▶ _WHAT TO PRODUCE_
If an entry below holds a picture, leave the picture out and print the rest exactly.

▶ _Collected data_
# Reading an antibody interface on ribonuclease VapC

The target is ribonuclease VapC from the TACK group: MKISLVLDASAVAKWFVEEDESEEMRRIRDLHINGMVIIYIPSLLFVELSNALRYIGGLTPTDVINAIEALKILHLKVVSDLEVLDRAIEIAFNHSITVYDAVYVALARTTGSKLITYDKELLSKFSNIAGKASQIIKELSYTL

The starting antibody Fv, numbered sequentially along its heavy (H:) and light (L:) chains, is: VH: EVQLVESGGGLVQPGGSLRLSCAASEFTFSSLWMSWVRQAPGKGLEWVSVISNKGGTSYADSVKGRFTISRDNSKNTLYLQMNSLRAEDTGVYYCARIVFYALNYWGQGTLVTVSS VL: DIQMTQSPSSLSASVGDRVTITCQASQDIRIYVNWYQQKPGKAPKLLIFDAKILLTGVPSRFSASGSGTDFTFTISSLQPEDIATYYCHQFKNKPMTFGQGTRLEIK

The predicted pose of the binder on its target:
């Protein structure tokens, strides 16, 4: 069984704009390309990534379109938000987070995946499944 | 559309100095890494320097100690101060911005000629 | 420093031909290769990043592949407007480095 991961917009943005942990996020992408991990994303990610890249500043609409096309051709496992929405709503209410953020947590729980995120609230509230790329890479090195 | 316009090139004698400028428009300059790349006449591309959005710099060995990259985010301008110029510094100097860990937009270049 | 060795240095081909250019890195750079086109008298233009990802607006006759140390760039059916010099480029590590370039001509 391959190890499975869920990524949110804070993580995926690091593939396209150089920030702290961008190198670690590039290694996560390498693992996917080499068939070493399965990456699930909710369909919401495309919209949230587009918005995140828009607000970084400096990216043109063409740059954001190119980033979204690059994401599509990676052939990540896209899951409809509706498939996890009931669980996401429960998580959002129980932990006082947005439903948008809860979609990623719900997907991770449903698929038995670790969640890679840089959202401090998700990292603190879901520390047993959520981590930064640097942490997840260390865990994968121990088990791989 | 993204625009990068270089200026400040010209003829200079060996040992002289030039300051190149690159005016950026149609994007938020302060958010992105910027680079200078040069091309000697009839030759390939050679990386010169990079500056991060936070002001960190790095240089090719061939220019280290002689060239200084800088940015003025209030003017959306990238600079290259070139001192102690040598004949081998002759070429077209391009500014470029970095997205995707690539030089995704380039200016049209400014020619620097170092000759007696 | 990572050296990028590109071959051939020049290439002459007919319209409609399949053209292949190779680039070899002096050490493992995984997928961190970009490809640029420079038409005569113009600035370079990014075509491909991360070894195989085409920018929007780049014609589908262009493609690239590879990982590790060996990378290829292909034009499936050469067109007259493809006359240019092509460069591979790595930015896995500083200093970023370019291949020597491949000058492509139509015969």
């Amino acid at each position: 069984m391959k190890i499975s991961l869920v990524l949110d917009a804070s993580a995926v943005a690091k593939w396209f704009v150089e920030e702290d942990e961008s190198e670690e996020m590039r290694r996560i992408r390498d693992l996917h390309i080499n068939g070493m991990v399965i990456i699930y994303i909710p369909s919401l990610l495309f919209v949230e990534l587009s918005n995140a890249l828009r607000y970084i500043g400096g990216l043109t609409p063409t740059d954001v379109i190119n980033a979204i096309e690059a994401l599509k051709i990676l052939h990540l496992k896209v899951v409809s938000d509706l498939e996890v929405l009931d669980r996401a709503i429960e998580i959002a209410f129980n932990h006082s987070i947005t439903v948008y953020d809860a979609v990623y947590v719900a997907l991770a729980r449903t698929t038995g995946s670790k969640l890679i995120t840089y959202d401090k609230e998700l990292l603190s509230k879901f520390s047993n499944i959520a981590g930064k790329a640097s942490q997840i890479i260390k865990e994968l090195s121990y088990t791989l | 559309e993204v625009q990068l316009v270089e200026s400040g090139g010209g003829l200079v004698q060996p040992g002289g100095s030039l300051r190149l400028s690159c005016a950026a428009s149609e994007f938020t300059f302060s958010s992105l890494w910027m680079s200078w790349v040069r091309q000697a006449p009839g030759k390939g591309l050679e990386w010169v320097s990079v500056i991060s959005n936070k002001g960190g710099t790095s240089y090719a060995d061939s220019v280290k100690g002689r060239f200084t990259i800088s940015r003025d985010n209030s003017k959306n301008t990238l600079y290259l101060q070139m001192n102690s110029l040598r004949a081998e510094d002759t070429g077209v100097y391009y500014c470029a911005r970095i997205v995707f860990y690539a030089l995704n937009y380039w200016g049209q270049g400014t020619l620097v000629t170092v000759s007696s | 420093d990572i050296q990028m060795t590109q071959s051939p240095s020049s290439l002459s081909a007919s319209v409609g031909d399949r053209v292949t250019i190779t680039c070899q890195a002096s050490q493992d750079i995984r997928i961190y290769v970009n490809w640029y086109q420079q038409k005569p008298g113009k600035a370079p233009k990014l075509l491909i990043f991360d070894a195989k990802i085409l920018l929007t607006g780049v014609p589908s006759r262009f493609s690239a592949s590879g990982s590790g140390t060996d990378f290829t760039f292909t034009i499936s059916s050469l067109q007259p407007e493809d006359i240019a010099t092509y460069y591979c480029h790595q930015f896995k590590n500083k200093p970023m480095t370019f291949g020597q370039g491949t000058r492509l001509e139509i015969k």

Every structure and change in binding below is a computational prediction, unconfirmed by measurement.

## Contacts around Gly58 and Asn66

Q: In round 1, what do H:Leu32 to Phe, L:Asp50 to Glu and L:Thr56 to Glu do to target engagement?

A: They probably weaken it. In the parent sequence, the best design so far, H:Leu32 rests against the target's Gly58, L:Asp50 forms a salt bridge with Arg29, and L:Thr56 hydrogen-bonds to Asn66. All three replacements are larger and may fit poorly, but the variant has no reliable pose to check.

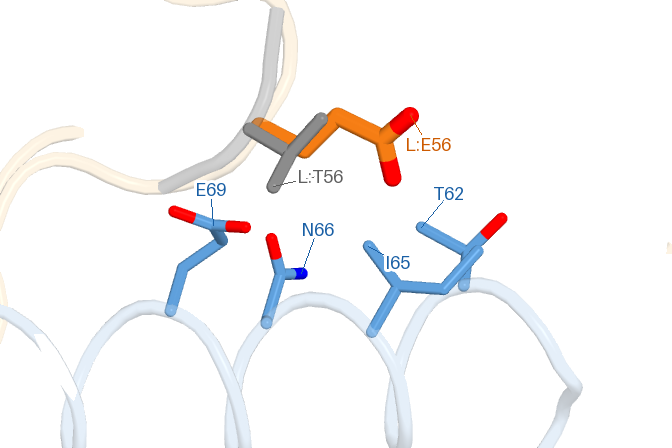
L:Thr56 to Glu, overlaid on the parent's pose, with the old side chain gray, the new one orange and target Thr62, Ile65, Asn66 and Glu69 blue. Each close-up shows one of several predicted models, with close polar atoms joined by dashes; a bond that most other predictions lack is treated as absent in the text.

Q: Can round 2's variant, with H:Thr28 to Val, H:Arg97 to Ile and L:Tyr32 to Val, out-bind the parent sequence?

▶ _ANSWER AREA_
# Reading an antibody interface on ribonuclease VapC

The target is ribonuclease VapC from the TACK group: MKISLVLDASAVAKWFVEEDESEEMRRIRDLHINGMVIIYIPSLLFVELSNALRYIGGLTPTDVINAIEALKILHLKVVSDLEVLDRAIEIAFNHSITVYDAVYVALARTTGSKLITYDKELLSKFSNIAGKASQIIKELSYTL

The starting antibody Fv, numbered sequentially along its heavy (H:) and light (L:) chains, is: VH: EVQLVESGGGLVQPGGSLRLSCAASEFTFSSLWMSWVRQAPGKGLEWVSVISNKGGTSYADSVKGRFTISRDNSKNTLYLQMNSLRAEDTGVYYCARIVFYALNYWGQGTLVTVSS VL: DIQMTQSPSSLSASVGDRVTITCQASQDIRIYVNWYQQKPGKAPKLLIFDAKILLTGVPSRFSASGSGTDFTFTISSLQPEDIATYYCHQFKNKPMTFGQGTRLEIK

The predicted pose of the binder on its target:
């Protein structure tokens, strides 16, 4: 069984704009390309990534379109938000987070995946499944 | 559309100095890494320097100690101060911005000629 | 420093031909290769990043592949407007480095 991961917009943005942990996020992408991990994303990610890249500043609409096309051709496992929405709503209410953020947590729980995120609230509230790329890479090195 | 316009090139004698400028428009300059790349006449591309959005710099060995990259985010301008110029510094100097860990937009270049 | 060795240095081909250019890195750079086109008298233009990802607006006759140390760039059916010099480029590590370039001509 391959190890499975869920990524949110804070993580995926690091593939396209150089920030702290961008190198670690590039290694996560390498693992996917080499068939070493399965990456699930909710369909919401495309919209949230587009918005995140828009607000970084400096990216043109063409740059954001190119980033979204690059994401599509990676052939990540896209899951409809509706498939996890009931669980996401429960998580959002129980932990006082947005439903948008809860979609990623719900997907991770449903698929038995670790969640890679840089959202401090998700990292603190879901520390047993959520981590930064640097942490997840260390865990994968121990088990791989 | 993204625009990068270089200026400040010209003829200079060996040992002289030039300051190149690159005016950026149609994007938020302060958010992105910027680079200078040069091309000697009839030759390939050679990386010169990079500056991060936070002001960190790095240089090719061939220019280290002689060239200084800088940015003025209030003017959306990238600079290259070139001192102690040598004949081998002759070429077209391009500014470029970095997205995707690539030089995704380039200016049209400014020619620097170092000759007696 | 990572050296990028590109071959051939020049290439002459007919319209409609399949053209292949190779680039070899002096050490493992995984997928961190970009490809640029420079038409005569113009600035370079990014075509491909991360070894195989085409920018929007780049014609589908262009493609690239590879990982590790060996990378290829292909034009499936050469067109007259493809006359240019092509460069591979790595930015896995500083200093970023370019291949020597491949000058492509139509015969």
């Amino acid at each position: 069984m391959k190890i499975s991961l869920v990524l949110d917009a804070s993580a995926v943005a690091k593939w396209f704009v150089e920030e702290d942990e961008s190198e670690e996020m590039r290694r996560i992408r390498d693992l996917h390309i080499n068939g070493m991990v399965i990456i699930y994303i909710p369909s919401l990610l495309f919209v949230e990534l587009s918005n995140a890249l828009r607000y970084i500043g400096g990216l043109t609409p063409t740059d954001v379109i190119n980033a979204i096309e690059a994401l599509k051709i990676l052939h990540l496992k896209v899951v409809s938000d509706l498939e996890v929405l009931d669980r996401a709503i429960e998580i959002a209410f129980n932990h006082s987070i947005t439903v948008y953020d809860a979609v990623y947590v719900a997907l991770a729980r449903t698929t038995g995946s670790k969640l890679i995120t840089y959202d401090k609230e998700l990292l603190s509230k879901f520390s047993n499944i959520a981590g930064k790329a640097s942490q997840i890479i260390k865990e994968l090195s121990y088990t791989l | 559309e993204v625009q990068l316009v270089e200026s400040g090139g010209g003829l200079v004698q060996p040992g002289g100095s030039l300051r190149l400028s690159c005016a950026a428009s149609e994007f938020t300059f302060s958010s992105l890494w910027m680079s200078w790349v040069r091309q000697a006449p009839g030759k390939g591309l050679e990386w010169v320097s990079v500056i991060s959005n936070k002001g960190g710099t790095s240089y090719a060995d061939s220019v280290k100690g002689r060239f200084t990259i800088s940015r003025d985010n209030s003017k959306n301008t990238l600079y290259l101060q070139m001192n102690s110029l040598r004949a081998e510094d002759t070429g077209v100097y391009y500014c470029a911005r970095i997205v995707f860990y690539a030089l995704n937009y380039w200016g049209q270049g400014t020619l620097v000629t170092v000759s007696s | 420093d990572i050296q990028m060795t590109q071959s051939p240095s020049s290439l002459s081909a007919s319209v409609g031909d399949r053209v292949t250019i190779t680039c070899q890195a002096s050490q493992d750079i995984r997928i961190y290769v970009n490809w640029y086109q420079q038409k005569p008298g113009k600035a370079p233009k990014l075509l491909i990043f991360d070894a195989k990802i085409l920018l929007t607006g780049v014609p589908s006759r262009f493609s690239a592949s590879g990982s590790g140390t060996d990378f290829t760039f292909t034009i499936s059916s050469l067109q007259p407007e493809d006359i240019a010099t092509y460069y591979c480029h790595q930015f896995k590590n500083k200093p970023m480095t370019f291949g020597q370039g491949t000058r492509l001509e139509i015969k």

Every structure and change in binding below is a computational prediction, unconfirmed by measurement.

## Contacts around Gly58 and Asn66

Q: In round 1, what do H:Leu32 to Phe, L:Asp50 to Glu and L:Thr56 to Glu do to target engagement?

A: They probably weaken it. In the parent sequence, the best design so far, H:Leu32 rests against the target's Gly58, L:Asp50 forms a salt bridge with Arg29, and L:Thr56 hydrogen-bonds to Asn66. All three replacements are larger and may fit poorly, but the variant has no reliable pose to check.

L:Thr56 to Glu, overlaid on the parent's pose, with the old side chain gray, the new one orange and target Thr62, Ile65, Asn66 and Glu69 blue. Each close-up shows one of several predicted models, with close polar atoms joined by dashes; a bond that most other predictions lack is treated as absent in the text.

Q: Can round 2's variant, with H:Thr28 to Val, H:Arg97 to Ile and L:Tyr32 to Val, out-bind the parent sequence?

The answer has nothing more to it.